Au cas d'espèce, suite à l'avis d'inaptitude émis le 26 mars 2009, en application de l'article L. 1226-2 du code du travail, la société ADDECOM qui était alors l'employeur de Mme Françoise X... se devait de lui proposer un autre emploi approprié à ses capacités, aussi comparable que possible à l'emploi précédemment occupé. A défaut de reclassement opéré dans le mois de la déclaration d'inaptitude et à défaut de licenciement, en vertu de l'article L. 1226-4 du code du travail, l'employeur se devait, dès l'expiration de ce délai d'un mois, de verser à la salariée le salaire correspondant à l'emploi qu'elle occupait avant la suspension de son contrat de travail.
Il ne fait pas débat que, dans le mois de l'avis d'inaptitude, la société ADDECOM n'a ni reclassé, ni licencié Mme Françoise X..., ni repris le service du salaire. Il convient d'observer que cette dernière avait pris soin d'informer son employeur, par lettre recommandée du 29 novembre 2008 réceptionnée le 1er décembre suivant, de son placement en invalidité et du fait que ses arrêts de travail, expirant le 1er décembre 2008, ne seraient pas prolongés.

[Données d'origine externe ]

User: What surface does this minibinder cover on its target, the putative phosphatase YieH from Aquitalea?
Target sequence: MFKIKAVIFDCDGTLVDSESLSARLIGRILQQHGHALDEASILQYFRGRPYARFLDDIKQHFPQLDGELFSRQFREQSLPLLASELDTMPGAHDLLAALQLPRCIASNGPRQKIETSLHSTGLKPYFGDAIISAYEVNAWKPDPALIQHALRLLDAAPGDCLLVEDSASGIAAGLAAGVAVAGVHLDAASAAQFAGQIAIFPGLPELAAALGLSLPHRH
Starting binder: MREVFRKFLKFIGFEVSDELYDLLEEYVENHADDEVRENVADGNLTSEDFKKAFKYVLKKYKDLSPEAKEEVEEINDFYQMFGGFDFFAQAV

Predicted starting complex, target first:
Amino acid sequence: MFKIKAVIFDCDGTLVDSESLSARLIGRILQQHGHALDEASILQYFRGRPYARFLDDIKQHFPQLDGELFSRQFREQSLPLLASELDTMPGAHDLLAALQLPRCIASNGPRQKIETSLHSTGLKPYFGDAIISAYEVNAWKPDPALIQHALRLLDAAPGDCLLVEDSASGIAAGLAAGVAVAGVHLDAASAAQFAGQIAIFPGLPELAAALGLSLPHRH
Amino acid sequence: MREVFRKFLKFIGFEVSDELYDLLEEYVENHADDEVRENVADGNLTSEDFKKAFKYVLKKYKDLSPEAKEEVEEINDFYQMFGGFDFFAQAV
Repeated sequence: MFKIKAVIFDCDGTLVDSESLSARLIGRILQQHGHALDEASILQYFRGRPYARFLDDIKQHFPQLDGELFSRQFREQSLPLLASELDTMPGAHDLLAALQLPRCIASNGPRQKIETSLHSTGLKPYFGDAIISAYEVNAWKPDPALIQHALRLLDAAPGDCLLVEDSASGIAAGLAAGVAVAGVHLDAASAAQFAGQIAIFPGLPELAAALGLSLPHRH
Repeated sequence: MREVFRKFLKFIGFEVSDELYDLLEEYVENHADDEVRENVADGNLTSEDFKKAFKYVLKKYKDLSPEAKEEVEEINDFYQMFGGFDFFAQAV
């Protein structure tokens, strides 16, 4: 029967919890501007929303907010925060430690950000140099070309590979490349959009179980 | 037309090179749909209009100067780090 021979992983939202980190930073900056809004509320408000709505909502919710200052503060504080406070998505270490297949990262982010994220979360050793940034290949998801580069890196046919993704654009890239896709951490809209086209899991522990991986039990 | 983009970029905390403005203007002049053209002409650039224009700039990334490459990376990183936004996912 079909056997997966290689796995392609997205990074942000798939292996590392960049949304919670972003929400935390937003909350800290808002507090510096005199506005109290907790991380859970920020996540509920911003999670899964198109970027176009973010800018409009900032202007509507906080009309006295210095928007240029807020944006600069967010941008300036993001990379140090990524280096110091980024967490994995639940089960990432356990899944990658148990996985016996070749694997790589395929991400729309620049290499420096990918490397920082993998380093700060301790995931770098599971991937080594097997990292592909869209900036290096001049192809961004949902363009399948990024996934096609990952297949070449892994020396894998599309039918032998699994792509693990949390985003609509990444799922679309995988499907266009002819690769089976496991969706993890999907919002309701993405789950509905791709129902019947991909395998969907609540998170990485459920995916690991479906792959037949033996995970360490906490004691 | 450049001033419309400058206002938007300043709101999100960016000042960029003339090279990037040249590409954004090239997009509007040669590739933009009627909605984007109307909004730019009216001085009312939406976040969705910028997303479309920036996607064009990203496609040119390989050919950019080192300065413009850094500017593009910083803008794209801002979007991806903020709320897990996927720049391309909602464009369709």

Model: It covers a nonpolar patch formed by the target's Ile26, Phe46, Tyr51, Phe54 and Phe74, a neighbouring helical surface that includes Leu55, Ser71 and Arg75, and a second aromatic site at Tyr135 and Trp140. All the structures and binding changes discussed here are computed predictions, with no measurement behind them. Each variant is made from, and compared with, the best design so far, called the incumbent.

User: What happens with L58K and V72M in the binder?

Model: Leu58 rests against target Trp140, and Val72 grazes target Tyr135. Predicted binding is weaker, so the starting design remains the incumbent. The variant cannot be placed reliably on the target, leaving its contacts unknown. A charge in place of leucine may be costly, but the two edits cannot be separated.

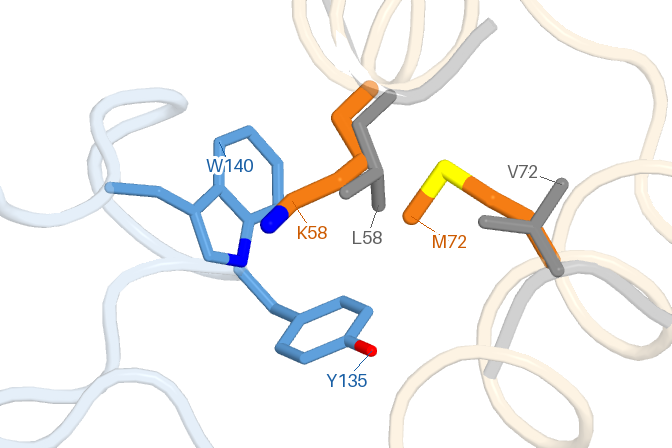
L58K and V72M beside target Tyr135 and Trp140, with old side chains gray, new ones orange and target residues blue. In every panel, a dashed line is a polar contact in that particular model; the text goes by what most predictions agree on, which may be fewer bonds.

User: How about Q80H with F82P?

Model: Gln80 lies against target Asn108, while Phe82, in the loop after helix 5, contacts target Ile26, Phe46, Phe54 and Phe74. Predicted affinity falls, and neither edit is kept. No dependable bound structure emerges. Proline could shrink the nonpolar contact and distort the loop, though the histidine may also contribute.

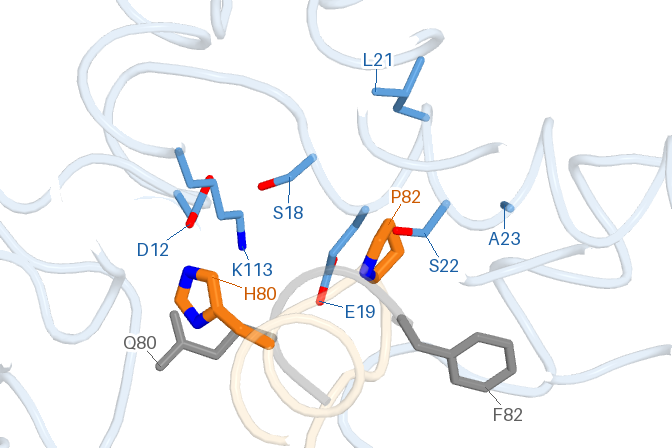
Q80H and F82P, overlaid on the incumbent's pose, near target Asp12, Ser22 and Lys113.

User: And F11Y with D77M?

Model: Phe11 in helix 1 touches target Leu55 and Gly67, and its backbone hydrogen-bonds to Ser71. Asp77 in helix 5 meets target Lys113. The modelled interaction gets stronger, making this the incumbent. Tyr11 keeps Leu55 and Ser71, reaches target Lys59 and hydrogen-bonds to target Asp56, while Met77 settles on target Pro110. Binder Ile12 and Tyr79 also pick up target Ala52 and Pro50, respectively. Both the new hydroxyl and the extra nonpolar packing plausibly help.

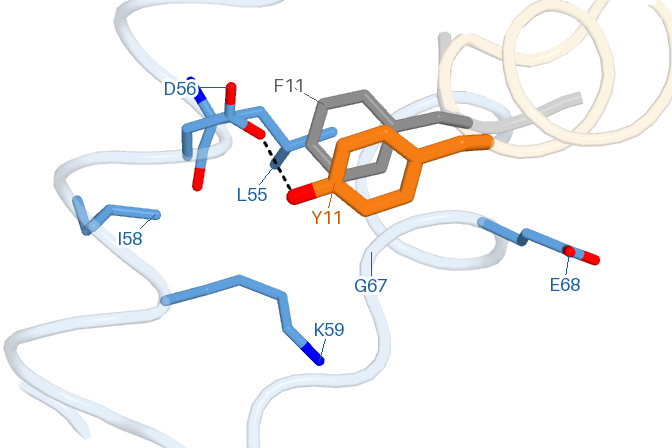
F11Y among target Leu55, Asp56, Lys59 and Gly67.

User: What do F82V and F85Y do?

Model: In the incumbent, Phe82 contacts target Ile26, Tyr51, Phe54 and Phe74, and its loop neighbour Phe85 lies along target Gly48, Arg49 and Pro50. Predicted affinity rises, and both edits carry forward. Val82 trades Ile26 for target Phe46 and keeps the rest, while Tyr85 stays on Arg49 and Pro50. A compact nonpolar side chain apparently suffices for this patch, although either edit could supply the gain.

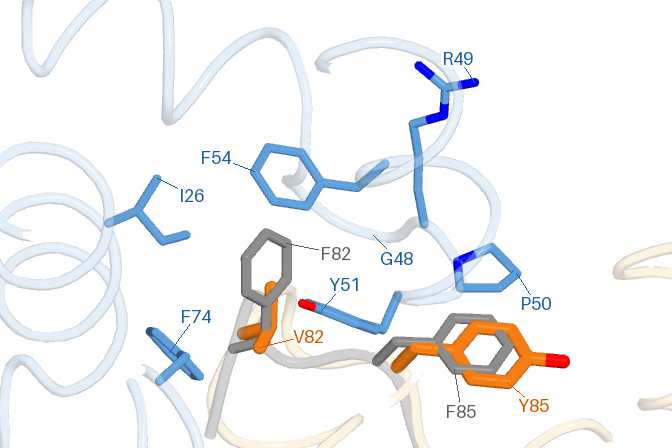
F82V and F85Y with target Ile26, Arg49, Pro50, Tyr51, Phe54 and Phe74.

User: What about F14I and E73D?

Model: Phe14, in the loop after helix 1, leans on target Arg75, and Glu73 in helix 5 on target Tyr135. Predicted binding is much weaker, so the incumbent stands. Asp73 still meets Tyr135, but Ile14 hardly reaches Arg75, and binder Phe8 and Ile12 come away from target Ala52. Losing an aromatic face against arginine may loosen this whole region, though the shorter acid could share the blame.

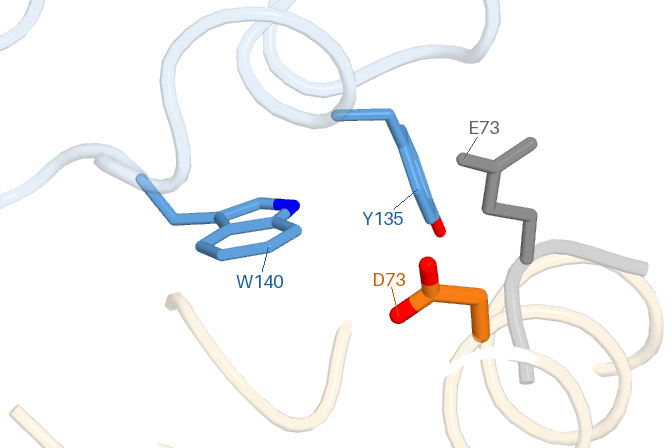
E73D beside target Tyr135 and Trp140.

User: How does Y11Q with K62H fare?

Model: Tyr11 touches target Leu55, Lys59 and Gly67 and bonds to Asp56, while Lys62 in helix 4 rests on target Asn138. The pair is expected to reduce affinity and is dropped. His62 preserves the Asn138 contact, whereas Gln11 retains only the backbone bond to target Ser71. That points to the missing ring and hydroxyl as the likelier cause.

Il n'est pas plus discuté que, lorsqu'elle est devenue son employeur le 28 septembre 2011, la société ADDECOM Ouest n'a ni reclassé, ni licencié Mme Françoise X..., ni repris le service du salaire à son égard. Elle était pourtant à même de se convaincre de la situation de la salariée dans la mesure où, tout d'abord, en tant que cessionnaire, elle a été mise en possession de toutes les archives de la société ADDECOM comportant l'avis d'inaptitude du 26 mars 2009 et laissant nécessairement apparaître tant l'absence de paiement de salaires depuis la fin avril 2009 que l'absence de mise en oeuvre d'une procédure de licenciement. En second lieu, comme cela résulte des pièces versées aux débats, M. Joël Z..., créateur de la société ADDECOM, laquelle l'employait en qualité de directeur opérationnel, a été repris en cette qualité par la société ADDECOM Ouest. De par ses fonctions impliquant notamment l'animation et le management des équipes, M. Joël Z... ne pouvait pas ignorer que Mme Françoise X... avait fait l'objet d'une déclaration d'inaptitude mais qu'elle n'était pas licenciée.
Si, en vertu des dispositions de l'article L. 1224-2 du code du travail, dans la mesure où la cession est intervenue dans le cadre d'une procédure collective, la société ADDECOM Ouest ne peut pas être tenue des obligations qui incombaient à la société ADDECOM jusqu'au 27 septembre 2011, il n'en reste pas moins qu'en ne procédant pas, à compter du 28 septembre 2011, soit au reclassement, soit au licenciement de Mme Françoise X..., soit à la reprise du paiement du salaire, elle a elle-même, à compter de cette date, contrevenu aux obligations découlant pour elle des dispositions des articles L. 1226-2 et L. 1226-4 du code du travail.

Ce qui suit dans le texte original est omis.